Sebuah penelitian turut memperkuat asumsi satu ini. Penelitian J. Cummins mengungkapkan bahwa anak yang menguasai dua bahasa lebih mampu mendalami dan menggunakan bahasa secara efektif. Mereka mampu menempatkan kedua bahasa secara setara dan benar jika belajar  percakapan sehari-hari dalam bahasa Inggris.

Tentunya dengan mengikuti kaidah penggunaan bahasa yang tepat, seperti ejaan bahasa Indonesia yang benar dan grammar dalam bahasa Inggris.

Menolak Bahasa Asing

Lalu, bagaimana sanggahan dari pihak yang kontra dengan penggunaan bahasa asing? Sebagian masyarakat merasa bahasa asing dapat melunturkan semangat nasionalisme. Pasalnya, pengguna aktif bahasa asing akan jarang menggunakan bahasa Indonesia.

Tak jarang mereka juga mencampurkan penggunaan grammar bahasa Inggris atau bahasa lainnya dengan bahasa Indonesia secara sembarangan. Tentu saja hal tersebut dapat merusak kaidah berbahasa Indonesia.

Terlalu sering menggunakan bahasa asing dalam dalam keseharian akan semakin menyulitkan seseorang. Mereka akan mengalami kebingungan secara tidak langsung perihal kaidah berbahasa. Posisi bahasa Indonesia sebagai bahasa persatuan tentu sudah melewati berbagai pertimbangan.

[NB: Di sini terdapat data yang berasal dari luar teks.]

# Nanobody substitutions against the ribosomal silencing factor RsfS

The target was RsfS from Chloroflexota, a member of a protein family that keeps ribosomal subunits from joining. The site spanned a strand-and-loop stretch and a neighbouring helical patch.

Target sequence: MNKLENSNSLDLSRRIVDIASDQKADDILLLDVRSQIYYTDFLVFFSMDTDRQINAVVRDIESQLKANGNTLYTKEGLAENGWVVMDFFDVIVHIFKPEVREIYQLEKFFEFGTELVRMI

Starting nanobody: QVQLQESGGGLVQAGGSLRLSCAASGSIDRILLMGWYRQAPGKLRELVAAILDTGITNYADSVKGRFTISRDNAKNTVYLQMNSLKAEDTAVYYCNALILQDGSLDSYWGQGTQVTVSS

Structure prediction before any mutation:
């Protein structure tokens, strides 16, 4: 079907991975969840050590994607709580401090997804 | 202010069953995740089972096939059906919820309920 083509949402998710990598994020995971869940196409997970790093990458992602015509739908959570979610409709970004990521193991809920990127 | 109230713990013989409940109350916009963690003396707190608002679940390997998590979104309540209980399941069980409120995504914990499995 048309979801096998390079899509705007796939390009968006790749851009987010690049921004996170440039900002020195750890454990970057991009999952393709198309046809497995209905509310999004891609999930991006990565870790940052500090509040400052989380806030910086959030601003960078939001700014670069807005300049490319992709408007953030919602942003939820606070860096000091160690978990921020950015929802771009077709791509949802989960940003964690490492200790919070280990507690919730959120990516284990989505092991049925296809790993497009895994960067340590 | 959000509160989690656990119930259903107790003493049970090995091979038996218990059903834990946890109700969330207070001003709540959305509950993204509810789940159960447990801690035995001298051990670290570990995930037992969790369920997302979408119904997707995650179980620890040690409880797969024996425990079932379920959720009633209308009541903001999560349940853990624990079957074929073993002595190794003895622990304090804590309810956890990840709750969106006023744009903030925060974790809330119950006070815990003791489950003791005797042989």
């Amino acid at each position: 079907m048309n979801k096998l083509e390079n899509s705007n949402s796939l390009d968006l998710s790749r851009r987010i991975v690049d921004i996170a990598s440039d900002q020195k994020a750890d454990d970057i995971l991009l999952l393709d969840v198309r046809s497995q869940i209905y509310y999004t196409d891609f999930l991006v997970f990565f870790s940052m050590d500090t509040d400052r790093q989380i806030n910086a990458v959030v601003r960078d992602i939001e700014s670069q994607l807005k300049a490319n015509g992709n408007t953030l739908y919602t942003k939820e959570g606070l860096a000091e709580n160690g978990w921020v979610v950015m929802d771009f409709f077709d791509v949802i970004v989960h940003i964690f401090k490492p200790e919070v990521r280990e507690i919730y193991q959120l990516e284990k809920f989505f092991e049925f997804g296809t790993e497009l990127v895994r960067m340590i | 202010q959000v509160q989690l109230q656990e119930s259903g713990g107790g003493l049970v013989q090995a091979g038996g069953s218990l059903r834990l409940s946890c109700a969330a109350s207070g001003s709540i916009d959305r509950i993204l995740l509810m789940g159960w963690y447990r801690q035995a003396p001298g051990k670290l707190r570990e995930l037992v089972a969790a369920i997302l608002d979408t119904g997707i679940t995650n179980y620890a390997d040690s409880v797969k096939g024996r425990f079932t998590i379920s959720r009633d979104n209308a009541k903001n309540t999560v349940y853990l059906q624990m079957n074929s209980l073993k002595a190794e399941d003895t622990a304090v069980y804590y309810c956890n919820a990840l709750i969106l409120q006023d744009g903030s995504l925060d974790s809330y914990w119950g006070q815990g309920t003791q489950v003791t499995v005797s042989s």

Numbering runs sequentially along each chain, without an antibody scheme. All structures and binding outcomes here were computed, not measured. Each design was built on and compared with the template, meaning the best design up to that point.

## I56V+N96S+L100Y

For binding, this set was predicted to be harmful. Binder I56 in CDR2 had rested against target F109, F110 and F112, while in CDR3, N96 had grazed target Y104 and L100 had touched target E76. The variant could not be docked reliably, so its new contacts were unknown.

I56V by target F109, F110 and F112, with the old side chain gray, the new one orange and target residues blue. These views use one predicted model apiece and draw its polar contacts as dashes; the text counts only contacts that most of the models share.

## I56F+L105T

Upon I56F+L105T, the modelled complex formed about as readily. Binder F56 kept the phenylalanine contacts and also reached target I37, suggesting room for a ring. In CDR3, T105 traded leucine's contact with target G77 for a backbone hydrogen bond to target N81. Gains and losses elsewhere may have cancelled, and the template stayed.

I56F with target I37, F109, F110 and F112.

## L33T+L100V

Salah satunya demi menjaga keutuhan negara Indonesia di masa mendatang. Lantas, apa yang akan terjadi jika banyak dari kita lebih nyaman berbahasa asing, misalnya ketika belajar tentang parts of speech Bahasa Inggris?

Perlu dibedakan belajar bahasa asing dengan aktif berbahasa asing. Belajar bahasa asing memiliki manfaat positif, seperti menambah pengetahuan dan kemampuan. Disini, pihak yang kontra dengan penggunaan bahasa asing menekankan pembatasan terhadap penggunaannya. Setidaknya anak-anak diperkenalkan terlebih dahulu dengan bahasa asli Indonesia. Setelah mereka menguasainya, barulah diajari bahasa asing.

Hal berbeda disampaikan oleh Mohammad Nuh perihal penggunaan bahasa asing. Menurutnya, bahasa asing tak lantas mempengaruhi rasa nasionalisme. Semuanya kembali pada komitmen masyarakat sendiri. Apakah mereka mau mempertahankan bahasa persatuan atau tidak? Selama mereka menyadari pentingnya berbahasa Indonesia, tentu penggunaannya juga lebih dipahami. Tidak ada lagi campur aduk bahasa yang terkesan nyeleneh.

Jadi, itulah dua sisi yang terlihat dari pro dan kontra penggunaan bahasa asing. Semuanya kembali lagi pada niatan dan tujuan Anda mempelajari bahasa asing. Jika tujuannya positif, Anda berhak melanjutkan hal tersebut tanpa mengurangi semangat nasionalisme. Pada dasarnya, nasionalisme dapat tertuang dalam berbagai aspek kehidupan, tidak melulu perihal penggunaan bahasa asing.